Now, many colleges say time’s up for those exams. With a few notable exceptions, the consensus in higher education is that the tests are becoming an afterthought even though hundreds of thousands of high school students still take them every year as one of the grinding rituals on the road to college.
One by one, major schools this year are dropping their requirements for prospective students to submit an essay score from the national testing services. Princeton and Stanford universities last week became the latest to end the mandate, following Dartmouth College and Harvard and Yale universities.
Those schools are dropping the requirement because they wanted to ensure that the extra cost of essay testing did not drive applicants away. Others have resisted requiring the essays because they doubted the exercise revealed much." …
But since a student may not know which schools they plan to apply to, not taking the essay portion could be detrimental. Plus there may be some scholarships that want to see complete standardized test scores.

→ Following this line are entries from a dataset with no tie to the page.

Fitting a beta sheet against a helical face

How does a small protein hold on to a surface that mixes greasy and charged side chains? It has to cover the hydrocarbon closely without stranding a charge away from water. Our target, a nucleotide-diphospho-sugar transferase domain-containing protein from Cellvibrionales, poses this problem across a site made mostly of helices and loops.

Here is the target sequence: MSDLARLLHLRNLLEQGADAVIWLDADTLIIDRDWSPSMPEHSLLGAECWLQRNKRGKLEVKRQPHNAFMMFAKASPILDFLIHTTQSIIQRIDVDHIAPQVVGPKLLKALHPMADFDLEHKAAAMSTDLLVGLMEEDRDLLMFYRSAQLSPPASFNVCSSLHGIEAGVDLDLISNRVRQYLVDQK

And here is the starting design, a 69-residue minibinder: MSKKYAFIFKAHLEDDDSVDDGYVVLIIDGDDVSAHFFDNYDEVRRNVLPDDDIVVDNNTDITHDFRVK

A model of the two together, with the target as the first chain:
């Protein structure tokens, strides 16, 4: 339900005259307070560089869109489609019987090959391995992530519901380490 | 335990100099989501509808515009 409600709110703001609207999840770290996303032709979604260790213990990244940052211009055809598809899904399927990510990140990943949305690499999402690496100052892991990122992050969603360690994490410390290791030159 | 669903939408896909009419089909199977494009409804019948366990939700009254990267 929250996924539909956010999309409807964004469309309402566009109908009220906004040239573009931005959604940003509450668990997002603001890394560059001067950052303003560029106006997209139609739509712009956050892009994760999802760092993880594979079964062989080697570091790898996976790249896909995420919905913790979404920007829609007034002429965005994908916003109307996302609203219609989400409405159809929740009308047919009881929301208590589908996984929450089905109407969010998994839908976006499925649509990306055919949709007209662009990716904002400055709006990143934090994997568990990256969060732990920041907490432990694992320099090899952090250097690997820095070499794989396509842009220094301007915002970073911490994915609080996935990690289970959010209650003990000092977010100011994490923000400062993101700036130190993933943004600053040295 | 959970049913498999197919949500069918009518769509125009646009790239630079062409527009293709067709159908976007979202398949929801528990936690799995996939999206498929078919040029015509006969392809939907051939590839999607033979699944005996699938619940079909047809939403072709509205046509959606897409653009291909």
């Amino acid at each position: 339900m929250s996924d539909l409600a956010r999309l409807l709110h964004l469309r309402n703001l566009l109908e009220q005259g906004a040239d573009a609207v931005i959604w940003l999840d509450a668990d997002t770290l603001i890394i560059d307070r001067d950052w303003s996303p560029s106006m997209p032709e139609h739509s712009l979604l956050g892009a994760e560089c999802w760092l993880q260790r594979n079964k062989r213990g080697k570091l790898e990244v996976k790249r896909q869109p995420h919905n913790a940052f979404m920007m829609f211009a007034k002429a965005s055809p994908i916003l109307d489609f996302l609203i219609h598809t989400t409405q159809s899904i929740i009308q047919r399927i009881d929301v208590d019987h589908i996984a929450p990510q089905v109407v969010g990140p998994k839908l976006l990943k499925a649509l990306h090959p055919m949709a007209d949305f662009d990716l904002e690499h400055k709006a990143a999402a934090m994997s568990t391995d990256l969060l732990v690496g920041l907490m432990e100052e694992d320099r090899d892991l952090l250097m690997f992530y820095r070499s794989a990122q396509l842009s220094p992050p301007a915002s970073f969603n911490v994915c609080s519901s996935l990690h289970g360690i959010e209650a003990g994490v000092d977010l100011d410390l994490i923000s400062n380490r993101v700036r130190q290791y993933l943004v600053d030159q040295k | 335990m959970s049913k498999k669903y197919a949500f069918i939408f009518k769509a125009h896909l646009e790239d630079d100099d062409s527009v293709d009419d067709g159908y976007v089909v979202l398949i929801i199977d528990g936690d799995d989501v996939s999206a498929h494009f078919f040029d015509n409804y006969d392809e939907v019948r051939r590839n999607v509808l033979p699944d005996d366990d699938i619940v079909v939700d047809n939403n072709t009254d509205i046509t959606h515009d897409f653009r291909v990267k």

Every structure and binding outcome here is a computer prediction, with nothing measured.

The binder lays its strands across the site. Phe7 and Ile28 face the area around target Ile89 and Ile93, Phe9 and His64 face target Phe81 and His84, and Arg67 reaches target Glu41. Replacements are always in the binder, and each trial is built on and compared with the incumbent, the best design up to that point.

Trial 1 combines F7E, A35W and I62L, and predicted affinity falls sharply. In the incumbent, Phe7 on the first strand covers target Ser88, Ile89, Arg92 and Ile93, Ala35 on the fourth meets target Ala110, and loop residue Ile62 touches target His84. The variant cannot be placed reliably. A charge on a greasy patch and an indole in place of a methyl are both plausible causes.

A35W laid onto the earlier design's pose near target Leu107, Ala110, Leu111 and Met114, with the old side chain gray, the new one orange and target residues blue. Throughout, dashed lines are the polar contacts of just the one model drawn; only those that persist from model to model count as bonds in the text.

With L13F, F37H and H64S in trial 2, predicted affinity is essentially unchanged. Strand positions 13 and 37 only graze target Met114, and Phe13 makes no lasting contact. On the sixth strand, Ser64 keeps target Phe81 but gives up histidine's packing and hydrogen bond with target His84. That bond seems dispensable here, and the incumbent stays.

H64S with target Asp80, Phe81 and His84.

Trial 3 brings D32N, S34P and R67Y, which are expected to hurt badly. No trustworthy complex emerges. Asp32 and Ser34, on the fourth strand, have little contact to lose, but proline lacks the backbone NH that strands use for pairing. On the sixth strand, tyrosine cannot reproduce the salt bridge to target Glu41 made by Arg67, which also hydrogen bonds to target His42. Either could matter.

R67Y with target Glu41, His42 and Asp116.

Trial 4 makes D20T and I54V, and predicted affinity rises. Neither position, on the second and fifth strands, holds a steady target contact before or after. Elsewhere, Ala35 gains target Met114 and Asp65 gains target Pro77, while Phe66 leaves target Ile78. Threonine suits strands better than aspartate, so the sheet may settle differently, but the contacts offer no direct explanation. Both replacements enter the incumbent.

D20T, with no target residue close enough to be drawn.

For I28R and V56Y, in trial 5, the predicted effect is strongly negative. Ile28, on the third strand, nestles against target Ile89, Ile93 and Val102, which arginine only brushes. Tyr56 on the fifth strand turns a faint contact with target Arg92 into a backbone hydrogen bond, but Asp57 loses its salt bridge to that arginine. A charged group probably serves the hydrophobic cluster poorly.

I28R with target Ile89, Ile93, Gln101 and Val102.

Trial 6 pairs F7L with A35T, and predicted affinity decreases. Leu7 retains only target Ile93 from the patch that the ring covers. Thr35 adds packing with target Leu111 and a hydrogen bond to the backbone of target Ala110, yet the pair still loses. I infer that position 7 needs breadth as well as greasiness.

They say “As of July 2018, Caltech no longer requires the SAT Essay or ACT Writing exam sections. Additionally, these sections will not be considered in the application review process” [http://www.admissions.caltech.edu/content/standardized-tests, emphasis mine] and “Writing and communications skills are valued highly by Caltech and will continue to be evaluated through the information collected in the SAT/ACT verbal sections as well as through required application essays.” Caltech’s application requires 6 essays in addition to the Common App essay.
Until the University of California follows suit, students in California will still need to that the SAT and ACT with essay.
I’m guessing that this was largely caused when adcoms saw the ACT rescoring irregularities when they temporarily went to a 36-point essay. Students who requested rescoring revealed that there’s a large error bar in essay scoring.
The essay was the most coachable part of the SAT, I felt. There was (is) a formula to the grading of it. Google prepping for the essay, example links won’t post here.